Task directions :: Return all of the data exactly, omitting any images.

Data shown ::
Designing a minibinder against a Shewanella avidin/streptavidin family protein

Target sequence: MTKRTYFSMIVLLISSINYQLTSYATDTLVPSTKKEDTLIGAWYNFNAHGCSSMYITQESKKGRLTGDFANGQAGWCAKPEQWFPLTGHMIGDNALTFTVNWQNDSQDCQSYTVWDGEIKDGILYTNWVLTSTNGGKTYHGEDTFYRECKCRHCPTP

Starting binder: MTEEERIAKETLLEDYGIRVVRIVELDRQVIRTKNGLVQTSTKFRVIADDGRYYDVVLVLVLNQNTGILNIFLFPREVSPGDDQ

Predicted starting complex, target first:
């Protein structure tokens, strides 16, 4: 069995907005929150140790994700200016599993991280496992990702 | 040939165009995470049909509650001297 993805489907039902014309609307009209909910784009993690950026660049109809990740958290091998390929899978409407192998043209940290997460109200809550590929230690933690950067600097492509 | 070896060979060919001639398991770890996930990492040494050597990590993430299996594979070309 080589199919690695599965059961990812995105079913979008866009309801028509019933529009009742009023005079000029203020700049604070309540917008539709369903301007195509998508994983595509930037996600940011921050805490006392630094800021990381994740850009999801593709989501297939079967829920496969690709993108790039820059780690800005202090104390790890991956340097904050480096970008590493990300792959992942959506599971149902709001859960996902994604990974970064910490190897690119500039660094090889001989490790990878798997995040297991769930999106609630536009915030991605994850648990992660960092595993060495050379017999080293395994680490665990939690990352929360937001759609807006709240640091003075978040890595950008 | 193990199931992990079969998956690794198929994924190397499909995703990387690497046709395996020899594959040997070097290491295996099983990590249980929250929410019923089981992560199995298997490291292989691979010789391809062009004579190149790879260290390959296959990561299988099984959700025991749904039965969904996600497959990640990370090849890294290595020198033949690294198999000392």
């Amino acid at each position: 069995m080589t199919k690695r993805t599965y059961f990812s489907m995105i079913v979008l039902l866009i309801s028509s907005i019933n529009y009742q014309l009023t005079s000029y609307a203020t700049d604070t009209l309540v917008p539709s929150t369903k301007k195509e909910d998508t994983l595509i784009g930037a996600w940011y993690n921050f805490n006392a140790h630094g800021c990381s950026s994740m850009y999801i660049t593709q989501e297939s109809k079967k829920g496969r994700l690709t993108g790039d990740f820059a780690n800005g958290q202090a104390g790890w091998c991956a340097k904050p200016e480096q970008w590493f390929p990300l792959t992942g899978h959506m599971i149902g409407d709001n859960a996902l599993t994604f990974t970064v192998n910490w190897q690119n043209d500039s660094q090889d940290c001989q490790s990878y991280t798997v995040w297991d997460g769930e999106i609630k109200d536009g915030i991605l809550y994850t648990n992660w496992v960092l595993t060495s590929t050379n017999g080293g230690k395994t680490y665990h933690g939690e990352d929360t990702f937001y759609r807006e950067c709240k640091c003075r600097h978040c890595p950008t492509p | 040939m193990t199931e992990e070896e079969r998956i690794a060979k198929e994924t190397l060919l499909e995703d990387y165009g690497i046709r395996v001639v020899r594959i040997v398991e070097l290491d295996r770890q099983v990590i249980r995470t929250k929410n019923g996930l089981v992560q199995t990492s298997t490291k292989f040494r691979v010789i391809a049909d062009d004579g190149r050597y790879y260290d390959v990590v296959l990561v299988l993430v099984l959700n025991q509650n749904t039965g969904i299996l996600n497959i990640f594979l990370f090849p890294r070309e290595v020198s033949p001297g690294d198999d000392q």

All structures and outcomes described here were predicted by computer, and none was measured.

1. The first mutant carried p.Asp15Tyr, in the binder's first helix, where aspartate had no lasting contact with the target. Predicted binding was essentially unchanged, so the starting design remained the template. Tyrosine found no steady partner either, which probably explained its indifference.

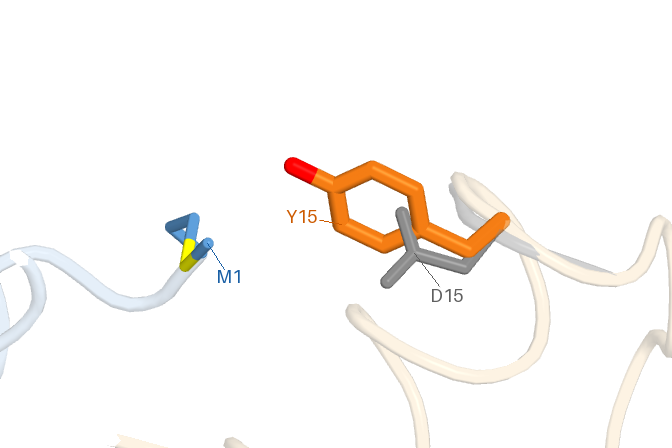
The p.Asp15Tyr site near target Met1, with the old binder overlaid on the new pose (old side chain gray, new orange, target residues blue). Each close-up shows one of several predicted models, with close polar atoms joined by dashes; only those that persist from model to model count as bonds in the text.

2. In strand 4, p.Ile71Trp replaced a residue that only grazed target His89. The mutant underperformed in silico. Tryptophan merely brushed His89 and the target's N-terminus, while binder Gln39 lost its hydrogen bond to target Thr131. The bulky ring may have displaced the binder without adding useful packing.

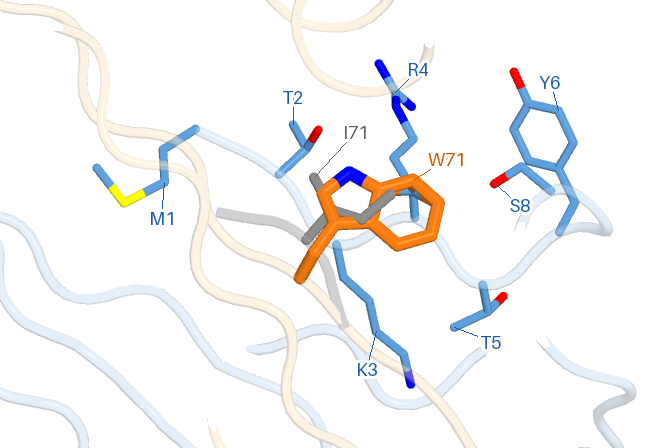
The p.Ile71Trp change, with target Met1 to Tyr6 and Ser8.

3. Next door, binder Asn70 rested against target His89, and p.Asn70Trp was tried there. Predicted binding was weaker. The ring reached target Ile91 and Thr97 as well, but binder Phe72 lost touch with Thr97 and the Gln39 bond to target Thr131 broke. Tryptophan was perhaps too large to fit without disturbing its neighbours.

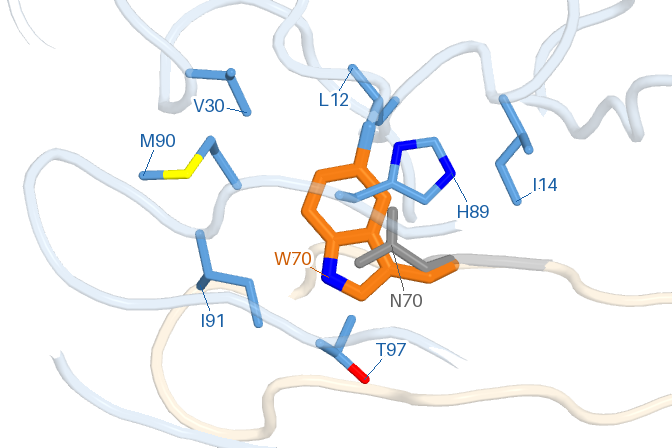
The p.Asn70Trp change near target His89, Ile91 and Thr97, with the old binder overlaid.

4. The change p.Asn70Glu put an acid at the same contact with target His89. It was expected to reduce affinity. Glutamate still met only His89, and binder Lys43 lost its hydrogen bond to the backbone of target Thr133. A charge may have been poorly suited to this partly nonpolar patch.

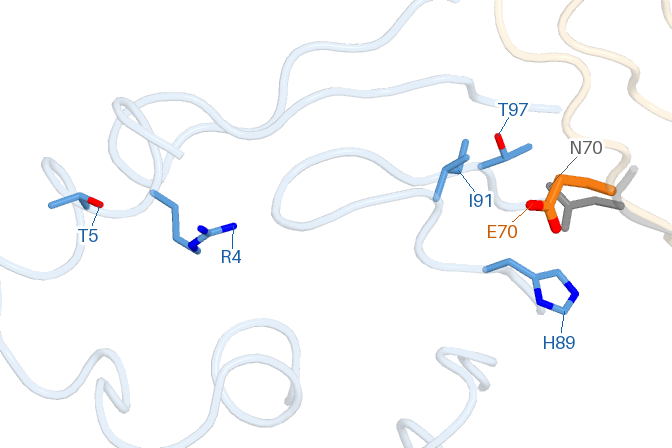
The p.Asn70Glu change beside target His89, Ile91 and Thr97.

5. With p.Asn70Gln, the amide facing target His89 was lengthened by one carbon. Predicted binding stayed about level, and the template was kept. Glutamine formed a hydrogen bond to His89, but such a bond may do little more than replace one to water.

Output for this task ::
Designing a minibinder against a Shewanella avidin/streptavidin family protein

Target sequence: MTKRTYFSMIVLLISSINYQLTSYATDTLVPSTKKEDTLIGAWYNFNAHGCSSMYITQESKKGRLTGDFANGQAGWCAKPEQWFPLTGHMIGDNALTFTVNWQNDSQDCQSYTVWDGEIKDGILYTNWVLTSTNGGKTYHGEDTFYRECKCRHCPTP

Starting binder: MTEEERIAKETLLEDYGIRVVRIVELDRQVIRTKNGLVQTSTKFRVIADDGRYYDVVLVLVLNQNTGILNIFLFPREVSPGDDQ

Predicted starting complex, target first:
């Protein structure tokens, strides 16, 4: 069995907005929150140790994700200016599993991280496992990702 | 040939165009995470049909509650001297 993805489907039902014309609307009209909910784009993690950026660049109809990740958290091998390929899978409407192998043209940290997460109200809550590929230690933690950067600097492509 | 070896060979060919001639398991770890996930990492040494050597990590993430299996594979070309 080589199919690695599965059961990812995105079913979008866009309801028509019933529009009742009023005079000029203020700049604070309540917008539709369903301007195509998508994983595509930037996600940011921050805490006392630094800021990381994740850009999801593709989501297939079967829920496969690709993108790039820059780690800005202090104390790890991956340097904050480096970008590493990300792959992942959506599971149902709001859960996902994604990974970064910490190897690119500039660094090889001989490790990878798997995040297991769930999106609630536009915030991605994850648990992660960092595993060495050379017999080293395994680490665990939690990352929360937001759609807006709240640091003075978040890595950008 | 193990199931992990079969998956690794198929994924190397499909995703990387690497046709395996020899594959040997070097290491295996099983990590249980929250929410019923089981992560199995298997490291292989691979010789391809062009004579190149790879260290390959296959990561299988099984959700025991749904039965969904996600497959990640990370090849890294290595020198033949690294198999000392």
């Amino acid at each position: 069995m080589t199919k690695r993805t599965y059961f990812s489907m995105i079913v979008l039902l866009i309801s028509s907005i019933n529009y009742q014309l009023t005079s000029y609307a203020t700049d604070t009209l309540v917008p539709s929150t369903k301007k195509e909910d998508t994983l595509i784009g930037a996600w940011y993690n921050f805490n006392a140790h630094g800021c990381s950026s994740m850009y999801i660049t593709q989501e297939s109809k079967k829920g496969r994700l690709t993108g790039d990740f820059a780690n800005g958290q202090a104390g790890w091998c991956a340097k904050p200016e480096q970008w590493f390929p990300l792959t992942g899978h959506m599971i149902g409407d709001n859960a996902l599993t994604f990974t970064v192998n910490w190897q690119n043209d500039s660094q090889d940290c001989q490790s990878y991280t798997v995040w297991d997460g769930e999106i609630k109200d536009g915030i991605l809550y994850t648990n992660w496992v960092l595993t060495s590929t050379n017999g080293g230690k395994t680490y665990h933690g939690e990352d929360t990702f937001y759609r807006e950067c709240k640091c003075r600097h978040c890595p950008t492509p | 040939m193990t199931e992990e070896e079969r998956i690794a060979k198929e994924t190397l060919l499909e995703d990387y165009g690497i046709r395996v001639v020899r594959i040997v398991e070097l290491d295996r770890q099983v990590i249980r995470t929250k929410n019923g996930l089981v992560q199995t990492s298997t490291k292989f040494r691979v010789i391809a049909d062009d004579g190149r050597y790879y260290d390959v990590v296959l990561v299988l993430v099984l959700n025991q509650n749904t039965g969904i299996l996600n497959i990640f594979l990370f090849p890294r070309e290595v020198s033949p001297g690294d198999d000392q």

All structures and outcomes described here were predicted by computer, and none was measured.

1. The first mutant carried p.Asp15Tyr, in the binder's first helix, where aspartate had no lasting contact with the target. Predicted binding was essentially unchanged, so the starting design remained the template. Tyrosine found no steady partner either, which probably explained its indifference.

The p.Asp15Tyr site near target Met1, with the old binder overlaid on the new pose (old side chain gray, new orange, target residues blue). Each close-up shows one of several predicted models, with close polar atoms joined by dashes; only those that persist from model to model count as bonds in the text.

2. In strand 4, p.Ile71Trp replaced a residue that only grazed target His89. The mutant underperformed in silico. Tryptophan merely brushed His89 and the target's N-terminus, while binder Gln39 lost its hydrogen bond to target Thr131. The bulky ring may have displaced the binder without adding useful packing.

The p.Ile71Trp change, with target Met1 to Tyr6 and Ser8.

3. Next door, binder Asn70 rested against target His89, and p.Asn70Trp was tried there. Predicted binding was weaker. The ring reached target Ile91 and Thr97 as well, but binder Phe72 lost touch with Thr97 and the Gln39 bond to target Thr131 broke. Tryptophan was perhaps too large to fit without disturbing its neighbours.

The p.Asn70Trp change near target His89, Ile91 and Thr97, with the old binder overlaid.

4. The change p.Asn70Glu put an acid at the same contact with target His89. It was expected to reduce affinity. Glutamate still met only His89, and binder Lys43 lost its hydrogen bond to the backbone of target Thr133. A charge may have been poorly suited to this partly nonpolar patch.

The p.Asn70Glu change beside target His89, Ile91 and Thr97.

5. With p.Asn70Gln, the amide facing target His89 was lengthened by one carbon. Predicted binding stayed about level, and the template was kept. Glutamine formed a hydrogen bond to His89, but such a bond may do little more than replace one to water.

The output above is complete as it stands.